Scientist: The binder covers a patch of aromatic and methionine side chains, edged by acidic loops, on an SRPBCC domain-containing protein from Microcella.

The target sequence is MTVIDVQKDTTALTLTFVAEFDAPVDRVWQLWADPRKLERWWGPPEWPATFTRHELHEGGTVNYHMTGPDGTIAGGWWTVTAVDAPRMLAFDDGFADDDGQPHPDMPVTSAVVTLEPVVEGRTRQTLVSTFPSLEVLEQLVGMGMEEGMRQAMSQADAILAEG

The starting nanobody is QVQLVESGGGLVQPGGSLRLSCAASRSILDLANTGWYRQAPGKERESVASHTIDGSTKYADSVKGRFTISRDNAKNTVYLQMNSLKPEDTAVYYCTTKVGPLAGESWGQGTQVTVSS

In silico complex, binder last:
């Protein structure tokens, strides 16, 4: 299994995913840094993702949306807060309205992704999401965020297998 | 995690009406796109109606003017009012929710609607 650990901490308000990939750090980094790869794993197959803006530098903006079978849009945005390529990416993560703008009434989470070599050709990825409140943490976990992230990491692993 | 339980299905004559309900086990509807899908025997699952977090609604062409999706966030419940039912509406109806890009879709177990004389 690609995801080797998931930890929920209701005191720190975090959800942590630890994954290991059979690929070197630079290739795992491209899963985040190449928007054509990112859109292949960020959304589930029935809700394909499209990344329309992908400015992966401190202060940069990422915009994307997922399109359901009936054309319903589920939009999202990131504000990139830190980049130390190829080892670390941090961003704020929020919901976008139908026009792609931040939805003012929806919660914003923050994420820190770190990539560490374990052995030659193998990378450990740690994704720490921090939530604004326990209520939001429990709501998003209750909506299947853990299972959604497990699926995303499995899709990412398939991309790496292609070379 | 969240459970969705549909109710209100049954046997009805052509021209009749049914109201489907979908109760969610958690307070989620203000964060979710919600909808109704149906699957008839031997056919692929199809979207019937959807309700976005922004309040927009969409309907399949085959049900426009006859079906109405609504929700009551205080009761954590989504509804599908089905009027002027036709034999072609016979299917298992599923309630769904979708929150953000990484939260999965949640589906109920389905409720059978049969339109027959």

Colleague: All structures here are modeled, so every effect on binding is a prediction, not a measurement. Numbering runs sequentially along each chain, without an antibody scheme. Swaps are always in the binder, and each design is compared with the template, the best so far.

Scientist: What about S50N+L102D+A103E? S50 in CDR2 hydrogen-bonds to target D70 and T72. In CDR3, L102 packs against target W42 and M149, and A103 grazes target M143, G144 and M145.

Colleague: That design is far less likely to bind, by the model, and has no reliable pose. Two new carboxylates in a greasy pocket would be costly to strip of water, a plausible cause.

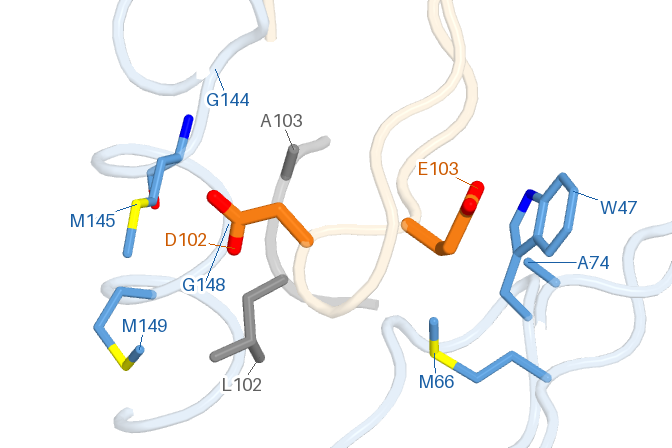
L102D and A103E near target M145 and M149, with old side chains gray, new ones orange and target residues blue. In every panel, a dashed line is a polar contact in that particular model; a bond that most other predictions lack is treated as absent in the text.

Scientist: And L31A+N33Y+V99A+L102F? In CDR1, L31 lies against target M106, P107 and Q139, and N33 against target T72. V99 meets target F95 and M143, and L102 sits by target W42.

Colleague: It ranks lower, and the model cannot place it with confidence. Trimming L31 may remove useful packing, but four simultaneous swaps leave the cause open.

----------

• Problem: Repeat each line above exactly as it reads, omitting any pictures.

• Answer box:
Scientist: The binder covers a patch of aromatic and methionine side chains, edged by acidic loops, on an SRPBCC domain-containing protein from Microcella.

The target sequence is MTVIDVQKDTTALTLTFVAEFDAPVDRVWQLWADPRKLERWWGPPEWPATFTRHELHEGGTVNYHMTGPDGTIAGGWWTVTAVDAPRMLAFDDGFADDDGQPHPDMPVTSAVVTLEPVVEGRTRQTLVSTFPSLEVLEQLVGMGMEEGMRQAMSQADAILAEG

The starting nanobody is QVQLVESGGGLVQPGGSLRLSCAASRSILDLANTGWYRQAPGKERESVASHTIDGSTKYADSVKGRFTISRDNAKNTVYLQMNSLKPEDTAVYYCTTKVGPLAGESWGQGTQVTVSS

In silico complex, binder last:
């Protein structure tokens, strides 16, 4: 299994995913840094993702949306807060309205992704999401965020297998 | 995690009406796109109606003017009012929710609607 650990901490308000990939750090980094790869794993197959803006530098903006079978849009945005390529990416993560703008009434989470070599050709990825409140943490976990992230990491692993 | 339980299905004559309900086990509807899908025997699952977090609604062409999706966030419940039912509406109806890009879709177990004389 690609995801080797998931930890929920209701005191720190975090959800942590630890994954290991059979690929070197630079290739795992491209899963985040190449928007054509990112859109292949960020959304589930029935809700394909499209990344329309992908400015992966401190202060940069990422915009994307997922399109359901009936054309319903589920939009999202990131504000990139830190980049130390190829080892670390941090961003704020929020919901976008139908026009792609931040939805003012929806919660914003923050994420820190770190990539560490374990052995030659193998990378450990740690994704720490921090939530604004326990209520939001429990709501998003209750909506299947853990299972959604497990699926995303499995899709990412398939991309790496292609070379 | 969240459970969705549909109710209100049954046997009805052509021209009749049914109201489907979908109760969610958690307070989620203000964060979710919600909808109704149906699957008839031997056919692929199809979207019937959807309700976005922004309040927009969409309907399949085959049900426009006859079906109405609504929700009551205080009761954590989504509804599908089905009027002027036709034999072609016979299917298992599923309630769904979708929150953000990484939260999965949640589906109920389905409720059978049969339109027959």

Colleague: All structures here are modeled, so every effect on binding is a prediction, not a measurement. Numbering runs sequentially along each chain, without an antibody scheme. Swaps are always in the binder, and each design is compared with the template, the best so far.

Scientist: What about S50N+L102D+A103E? S50 in CDR2 hydrogen-bonds to target D70 and T72. In CDR3, L102 packs against target W42 and M149, and A103 grazes target M143, G144 and M145.

Colleague: That design is far less likely to bind, by the model, and has no reliable pose. Two new carboxylates in a greasy pocket would be costly to strip of water, a plausible cause.

L102D and A103E near target M145 and M149, with old side chains gray, new ones orange and target residues blue. In every panel, a dashed line is a polar contact in that particular model; a bond that most other predictions lack is treated as absent in the text.

Scientist: And L31A+N33Y+V99A+L102F? In CDR1, L31 lies against target M106, P107 and Q139, and N33 against target T72. V99 meets target F95 and M143, and L102 sits by target W42.

Colleague: It ranks lower, and the model cannot place it with confidence. Trimming L31 may remove useful packing, but four simultaneous swaps leave the cause open.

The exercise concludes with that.